Ring-theoretic blowing down II: Birational transformations

TL;DR

This paper develops methods for birational transformations in noncommutative algebraic geometry, including explicit constructions and analogues of classical transformations, advancing the classification of noncommutative surfaces.

Contribution

It introduces explicit noncommutative birational transformations, including a noncommutative Cremona transform, building on previous work and connecting different noncommutative surface models.

Findings

Van den Bergh's quadrics derived from Sklyanin algebra via blowups and blowdowns

Constructed a noncommutative analogue of the classical Cremona transform

Extended earlier work on noncommutative surface transformations

Abstract

One of the major open problems in noncommutative algebraic geometry is the classification of noncommutative projective surfaces (or, slightly more generally, of noetherian connected graded domains of Gelfand-Kirillov dimension 3). In a companion paper the authors described a noncommutative version of blowing down and, for example, gave a noncommutative analogue of Castelnuovo's classic theorem that lines of self-intersection (-1) on a smooth surface can be contracted.
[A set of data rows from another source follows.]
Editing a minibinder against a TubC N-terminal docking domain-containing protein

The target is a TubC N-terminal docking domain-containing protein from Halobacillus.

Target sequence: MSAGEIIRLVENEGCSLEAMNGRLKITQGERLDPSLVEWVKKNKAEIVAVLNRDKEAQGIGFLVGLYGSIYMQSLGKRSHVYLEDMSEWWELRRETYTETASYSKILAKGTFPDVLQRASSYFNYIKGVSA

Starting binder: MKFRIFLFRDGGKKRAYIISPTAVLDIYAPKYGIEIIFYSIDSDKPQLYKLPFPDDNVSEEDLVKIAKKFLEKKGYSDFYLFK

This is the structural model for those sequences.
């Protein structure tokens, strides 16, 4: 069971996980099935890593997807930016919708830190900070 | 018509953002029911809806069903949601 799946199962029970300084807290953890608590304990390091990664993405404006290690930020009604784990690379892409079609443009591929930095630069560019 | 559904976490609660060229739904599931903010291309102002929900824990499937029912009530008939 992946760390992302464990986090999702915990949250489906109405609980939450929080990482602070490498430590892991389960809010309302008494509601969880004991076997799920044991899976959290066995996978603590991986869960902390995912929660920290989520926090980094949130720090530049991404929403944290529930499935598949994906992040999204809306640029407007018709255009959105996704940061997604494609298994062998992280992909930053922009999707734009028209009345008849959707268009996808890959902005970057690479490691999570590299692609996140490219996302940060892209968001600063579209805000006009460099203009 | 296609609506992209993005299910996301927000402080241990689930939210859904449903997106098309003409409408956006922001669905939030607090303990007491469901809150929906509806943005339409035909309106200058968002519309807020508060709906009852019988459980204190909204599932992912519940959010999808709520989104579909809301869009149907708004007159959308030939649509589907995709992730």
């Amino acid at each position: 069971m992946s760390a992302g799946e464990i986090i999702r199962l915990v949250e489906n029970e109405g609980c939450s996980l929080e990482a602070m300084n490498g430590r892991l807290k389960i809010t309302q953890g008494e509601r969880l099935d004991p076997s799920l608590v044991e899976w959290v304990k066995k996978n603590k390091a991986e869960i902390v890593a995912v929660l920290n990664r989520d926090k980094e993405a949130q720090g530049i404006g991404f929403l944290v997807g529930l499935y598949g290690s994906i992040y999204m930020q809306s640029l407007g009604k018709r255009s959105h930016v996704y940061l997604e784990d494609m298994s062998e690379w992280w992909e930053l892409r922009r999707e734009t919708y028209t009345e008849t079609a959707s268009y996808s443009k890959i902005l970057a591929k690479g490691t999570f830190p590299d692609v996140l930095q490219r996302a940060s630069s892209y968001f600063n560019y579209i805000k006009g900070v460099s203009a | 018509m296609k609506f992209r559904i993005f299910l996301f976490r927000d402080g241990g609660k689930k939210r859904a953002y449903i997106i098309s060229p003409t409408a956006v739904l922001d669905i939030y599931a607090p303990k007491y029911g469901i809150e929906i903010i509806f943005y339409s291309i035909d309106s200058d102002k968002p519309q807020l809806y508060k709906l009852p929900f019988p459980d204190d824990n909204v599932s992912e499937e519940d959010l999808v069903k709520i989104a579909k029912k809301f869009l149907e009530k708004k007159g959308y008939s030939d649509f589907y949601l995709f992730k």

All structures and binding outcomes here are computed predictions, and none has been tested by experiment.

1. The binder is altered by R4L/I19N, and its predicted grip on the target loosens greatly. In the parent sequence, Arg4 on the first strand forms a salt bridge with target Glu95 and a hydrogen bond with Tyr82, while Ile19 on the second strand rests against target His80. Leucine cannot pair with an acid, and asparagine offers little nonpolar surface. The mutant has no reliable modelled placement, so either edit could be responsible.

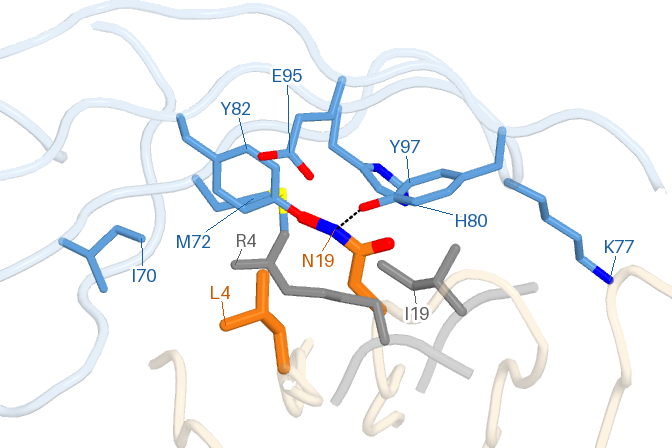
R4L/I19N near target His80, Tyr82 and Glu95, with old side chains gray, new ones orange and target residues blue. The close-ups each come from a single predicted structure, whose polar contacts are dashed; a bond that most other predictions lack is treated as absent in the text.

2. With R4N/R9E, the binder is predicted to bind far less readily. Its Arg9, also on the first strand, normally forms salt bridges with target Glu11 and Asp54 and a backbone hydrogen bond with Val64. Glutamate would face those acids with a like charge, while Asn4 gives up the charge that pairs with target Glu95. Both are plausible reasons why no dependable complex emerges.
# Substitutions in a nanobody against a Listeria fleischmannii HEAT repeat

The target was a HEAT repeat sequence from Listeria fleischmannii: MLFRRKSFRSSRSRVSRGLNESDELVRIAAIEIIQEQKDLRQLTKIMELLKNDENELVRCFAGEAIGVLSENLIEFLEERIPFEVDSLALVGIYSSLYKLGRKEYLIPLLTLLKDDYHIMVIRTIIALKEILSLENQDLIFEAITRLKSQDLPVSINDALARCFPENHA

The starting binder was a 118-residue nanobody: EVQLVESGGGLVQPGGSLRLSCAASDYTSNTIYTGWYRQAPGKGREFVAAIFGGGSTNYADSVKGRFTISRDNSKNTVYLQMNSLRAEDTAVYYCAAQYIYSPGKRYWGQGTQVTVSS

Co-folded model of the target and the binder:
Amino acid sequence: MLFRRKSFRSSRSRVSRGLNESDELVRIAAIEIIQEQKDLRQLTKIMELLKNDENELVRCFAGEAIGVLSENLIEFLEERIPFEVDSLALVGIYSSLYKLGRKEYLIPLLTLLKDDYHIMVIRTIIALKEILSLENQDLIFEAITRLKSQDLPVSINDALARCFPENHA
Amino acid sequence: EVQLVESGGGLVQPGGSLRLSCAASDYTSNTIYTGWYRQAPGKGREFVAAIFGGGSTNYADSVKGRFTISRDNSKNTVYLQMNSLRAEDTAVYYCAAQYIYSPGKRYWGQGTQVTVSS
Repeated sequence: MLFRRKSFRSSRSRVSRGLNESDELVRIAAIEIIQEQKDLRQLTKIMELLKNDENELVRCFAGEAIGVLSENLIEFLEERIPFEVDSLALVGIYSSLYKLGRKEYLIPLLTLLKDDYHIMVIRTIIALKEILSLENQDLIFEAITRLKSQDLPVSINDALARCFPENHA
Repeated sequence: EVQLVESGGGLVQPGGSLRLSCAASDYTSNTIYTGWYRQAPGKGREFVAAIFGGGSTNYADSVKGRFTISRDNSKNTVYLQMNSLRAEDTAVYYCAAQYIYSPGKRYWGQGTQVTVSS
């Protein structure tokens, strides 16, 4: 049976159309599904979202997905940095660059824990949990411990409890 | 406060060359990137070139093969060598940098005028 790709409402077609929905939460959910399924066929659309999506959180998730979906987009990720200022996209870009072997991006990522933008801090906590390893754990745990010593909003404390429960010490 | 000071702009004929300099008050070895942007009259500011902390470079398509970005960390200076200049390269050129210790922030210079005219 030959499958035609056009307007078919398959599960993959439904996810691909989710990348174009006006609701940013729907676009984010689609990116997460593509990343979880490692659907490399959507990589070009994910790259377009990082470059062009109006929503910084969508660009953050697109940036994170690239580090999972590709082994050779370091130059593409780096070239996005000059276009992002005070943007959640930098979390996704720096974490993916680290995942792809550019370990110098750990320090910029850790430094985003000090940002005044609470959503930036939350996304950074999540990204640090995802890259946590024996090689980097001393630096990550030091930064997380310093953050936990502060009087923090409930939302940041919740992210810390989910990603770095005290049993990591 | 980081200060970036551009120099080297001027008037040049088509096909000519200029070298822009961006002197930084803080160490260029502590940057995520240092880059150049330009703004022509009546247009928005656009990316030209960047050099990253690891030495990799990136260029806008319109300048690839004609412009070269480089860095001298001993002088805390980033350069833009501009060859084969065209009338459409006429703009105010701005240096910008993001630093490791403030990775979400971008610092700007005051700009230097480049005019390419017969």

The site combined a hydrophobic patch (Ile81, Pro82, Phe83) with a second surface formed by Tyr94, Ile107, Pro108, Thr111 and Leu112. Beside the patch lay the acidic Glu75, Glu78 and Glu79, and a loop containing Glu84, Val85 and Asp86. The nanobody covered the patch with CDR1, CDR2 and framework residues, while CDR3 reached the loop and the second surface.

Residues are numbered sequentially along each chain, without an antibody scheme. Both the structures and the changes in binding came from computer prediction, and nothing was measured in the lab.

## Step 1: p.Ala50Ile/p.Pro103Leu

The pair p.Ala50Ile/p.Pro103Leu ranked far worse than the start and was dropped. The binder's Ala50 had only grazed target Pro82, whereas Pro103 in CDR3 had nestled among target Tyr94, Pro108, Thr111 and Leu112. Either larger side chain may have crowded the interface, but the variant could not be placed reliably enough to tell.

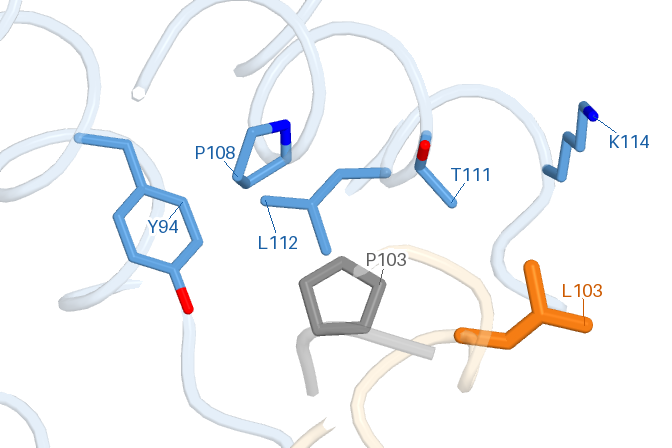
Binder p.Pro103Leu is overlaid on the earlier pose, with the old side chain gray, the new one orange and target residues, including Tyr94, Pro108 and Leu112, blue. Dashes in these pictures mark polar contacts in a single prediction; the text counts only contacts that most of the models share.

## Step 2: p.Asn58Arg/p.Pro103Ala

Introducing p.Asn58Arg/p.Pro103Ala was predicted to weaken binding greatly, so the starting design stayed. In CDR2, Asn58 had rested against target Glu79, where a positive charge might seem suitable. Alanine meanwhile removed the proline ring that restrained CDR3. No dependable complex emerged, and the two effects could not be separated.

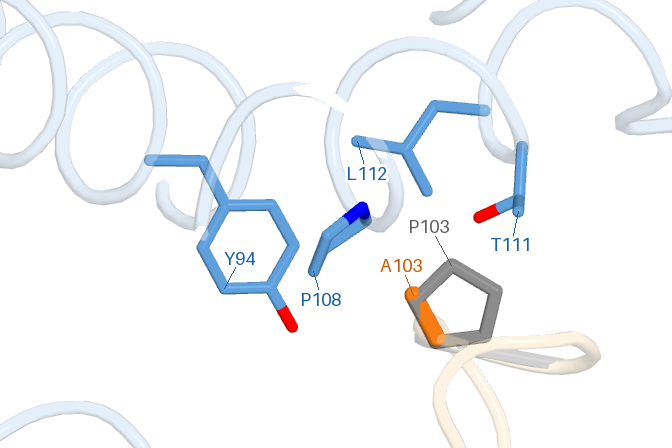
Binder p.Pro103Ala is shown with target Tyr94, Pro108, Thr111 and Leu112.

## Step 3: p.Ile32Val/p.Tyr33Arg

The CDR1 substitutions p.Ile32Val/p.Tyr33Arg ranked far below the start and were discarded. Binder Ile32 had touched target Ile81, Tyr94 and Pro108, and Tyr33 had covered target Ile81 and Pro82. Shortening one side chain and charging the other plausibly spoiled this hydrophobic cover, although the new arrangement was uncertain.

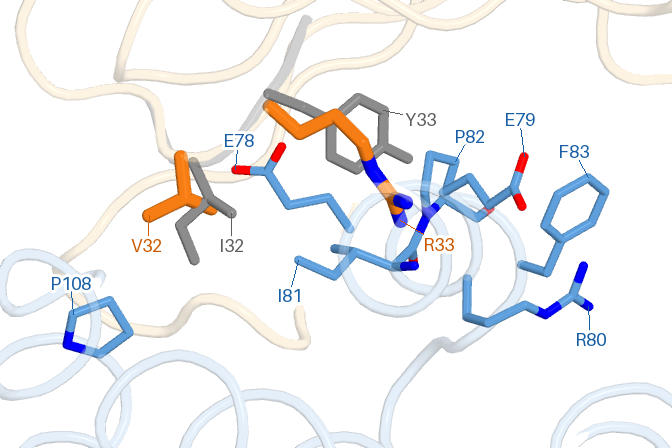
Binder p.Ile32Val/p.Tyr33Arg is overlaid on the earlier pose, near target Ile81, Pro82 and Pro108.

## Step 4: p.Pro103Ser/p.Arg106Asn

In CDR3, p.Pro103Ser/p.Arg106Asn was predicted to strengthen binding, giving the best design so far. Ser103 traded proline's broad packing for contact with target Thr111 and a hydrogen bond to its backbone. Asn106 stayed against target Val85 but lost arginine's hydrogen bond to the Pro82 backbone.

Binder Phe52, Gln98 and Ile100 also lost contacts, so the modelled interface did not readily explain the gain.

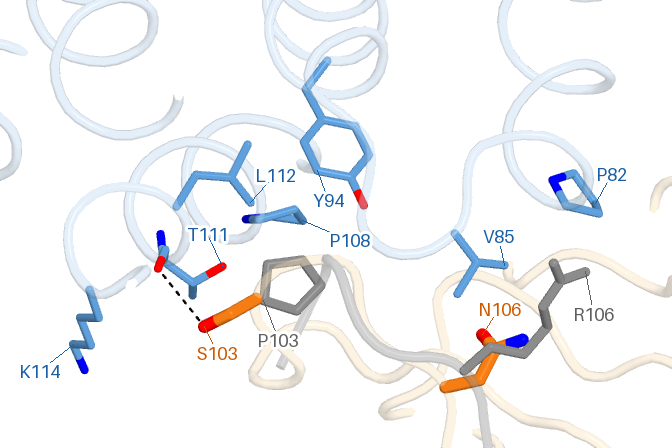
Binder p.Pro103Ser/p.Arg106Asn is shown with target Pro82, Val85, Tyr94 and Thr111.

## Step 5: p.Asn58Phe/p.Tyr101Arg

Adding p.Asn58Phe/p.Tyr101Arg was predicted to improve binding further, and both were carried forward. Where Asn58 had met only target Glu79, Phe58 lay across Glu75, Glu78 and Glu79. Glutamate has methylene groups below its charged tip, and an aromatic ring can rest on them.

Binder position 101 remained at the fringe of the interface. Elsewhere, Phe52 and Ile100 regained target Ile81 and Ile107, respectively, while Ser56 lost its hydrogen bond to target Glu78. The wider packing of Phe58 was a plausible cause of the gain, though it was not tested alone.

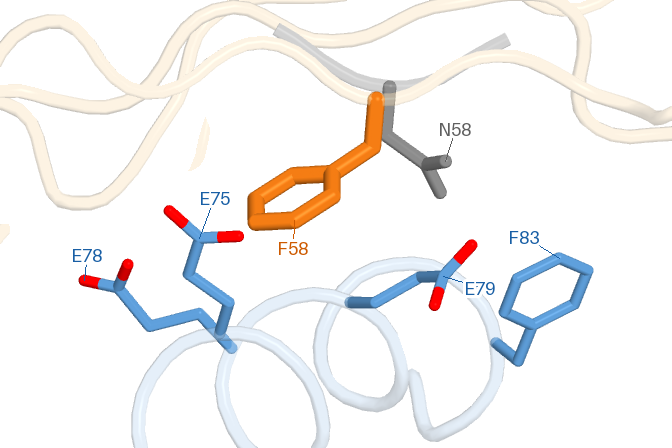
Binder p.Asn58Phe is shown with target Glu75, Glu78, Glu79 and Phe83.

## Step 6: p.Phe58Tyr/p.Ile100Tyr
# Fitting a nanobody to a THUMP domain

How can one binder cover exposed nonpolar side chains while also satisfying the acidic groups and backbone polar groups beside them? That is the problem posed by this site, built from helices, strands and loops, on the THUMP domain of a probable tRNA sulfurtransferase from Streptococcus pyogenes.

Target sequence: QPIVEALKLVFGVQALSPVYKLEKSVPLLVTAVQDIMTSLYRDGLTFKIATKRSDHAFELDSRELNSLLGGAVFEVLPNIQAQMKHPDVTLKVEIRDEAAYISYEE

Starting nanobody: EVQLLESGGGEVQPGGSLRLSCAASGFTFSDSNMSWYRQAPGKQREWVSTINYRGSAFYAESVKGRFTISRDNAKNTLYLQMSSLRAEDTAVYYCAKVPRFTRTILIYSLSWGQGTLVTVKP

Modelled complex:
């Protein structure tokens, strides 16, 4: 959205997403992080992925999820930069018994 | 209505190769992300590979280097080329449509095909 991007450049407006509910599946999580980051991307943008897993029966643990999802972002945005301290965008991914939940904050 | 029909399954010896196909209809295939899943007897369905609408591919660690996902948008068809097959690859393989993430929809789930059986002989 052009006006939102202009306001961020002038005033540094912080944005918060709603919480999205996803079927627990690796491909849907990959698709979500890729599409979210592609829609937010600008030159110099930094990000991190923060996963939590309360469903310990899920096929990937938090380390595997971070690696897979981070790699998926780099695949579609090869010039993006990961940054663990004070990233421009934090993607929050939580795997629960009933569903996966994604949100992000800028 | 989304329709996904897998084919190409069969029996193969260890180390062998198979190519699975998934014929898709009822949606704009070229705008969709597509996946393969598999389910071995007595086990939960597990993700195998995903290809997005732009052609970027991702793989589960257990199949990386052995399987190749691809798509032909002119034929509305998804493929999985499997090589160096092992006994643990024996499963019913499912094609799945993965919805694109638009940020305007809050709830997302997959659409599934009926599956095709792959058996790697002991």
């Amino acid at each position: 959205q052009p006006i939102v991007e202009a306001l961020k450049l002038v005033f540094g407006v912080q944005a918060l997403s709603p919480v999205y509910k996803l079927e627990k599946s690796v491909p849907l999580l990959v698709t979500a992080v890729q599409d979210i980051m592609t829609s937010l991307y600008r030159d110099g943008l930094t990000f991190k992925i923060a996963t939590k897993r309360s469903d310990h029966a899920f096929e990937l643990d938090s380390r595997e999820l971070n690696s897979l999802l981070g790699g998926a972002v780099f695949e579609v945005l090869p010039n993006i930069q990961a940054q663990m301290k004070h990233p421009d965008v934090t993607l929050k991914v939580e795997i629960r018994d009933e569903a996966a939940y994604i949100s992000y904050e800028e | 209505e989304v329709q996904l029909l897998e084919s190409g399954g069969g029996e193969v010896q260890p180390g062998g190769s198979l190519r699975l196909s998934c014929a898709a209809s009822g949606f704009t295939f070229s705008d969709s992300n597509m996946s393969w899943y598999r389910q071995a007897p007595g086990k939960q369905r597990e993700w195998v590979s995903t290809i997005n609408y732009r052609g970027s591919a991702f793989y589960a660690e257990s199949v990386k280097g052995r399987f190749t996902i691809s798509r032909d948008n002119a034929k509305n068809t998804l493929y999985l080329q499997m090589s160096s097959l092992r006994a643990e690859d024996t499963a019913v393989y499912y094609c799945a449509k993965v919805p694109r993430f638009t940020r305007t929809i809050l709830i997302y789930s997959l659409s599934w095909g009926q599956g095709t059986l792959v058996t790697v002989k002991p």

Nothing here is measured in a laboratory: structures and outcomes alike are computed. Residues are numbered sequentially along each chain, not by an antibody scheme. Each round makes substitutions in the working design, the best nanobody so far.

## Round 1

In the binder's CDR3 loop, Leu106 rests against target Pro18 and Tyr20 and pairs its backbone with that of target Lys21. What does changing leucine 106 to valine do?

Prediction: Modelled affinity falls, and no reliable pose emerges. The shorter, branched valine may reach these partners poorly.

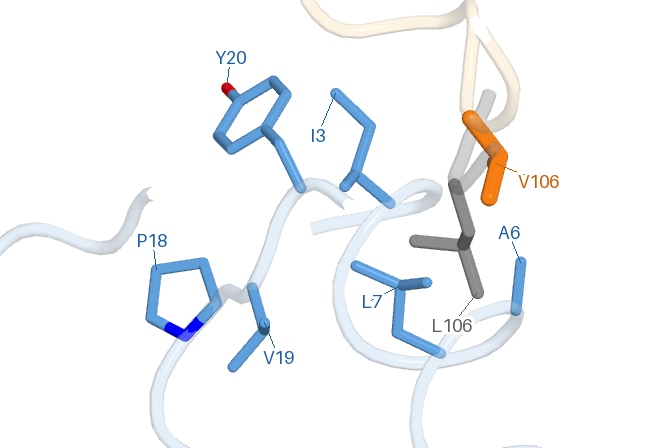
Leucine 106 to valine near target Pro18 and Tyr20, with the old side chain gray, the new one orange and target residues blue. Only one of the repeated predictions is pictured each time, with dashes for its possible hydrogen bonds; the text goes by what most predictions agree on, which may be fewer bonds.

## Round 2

In this paper we will use these techniques to construct explicit birational transformations between various noncommutative surfaces containing an elliptic curve. Notably we show that Van den Bergh's quadrics can be obtained from the Sklyanin algebra by suitably blowing up and down, and we also provide a noncommutative analogue of the classical Cremona transform. This extends and amplifies earlier work of Presotto and Van den Bergh.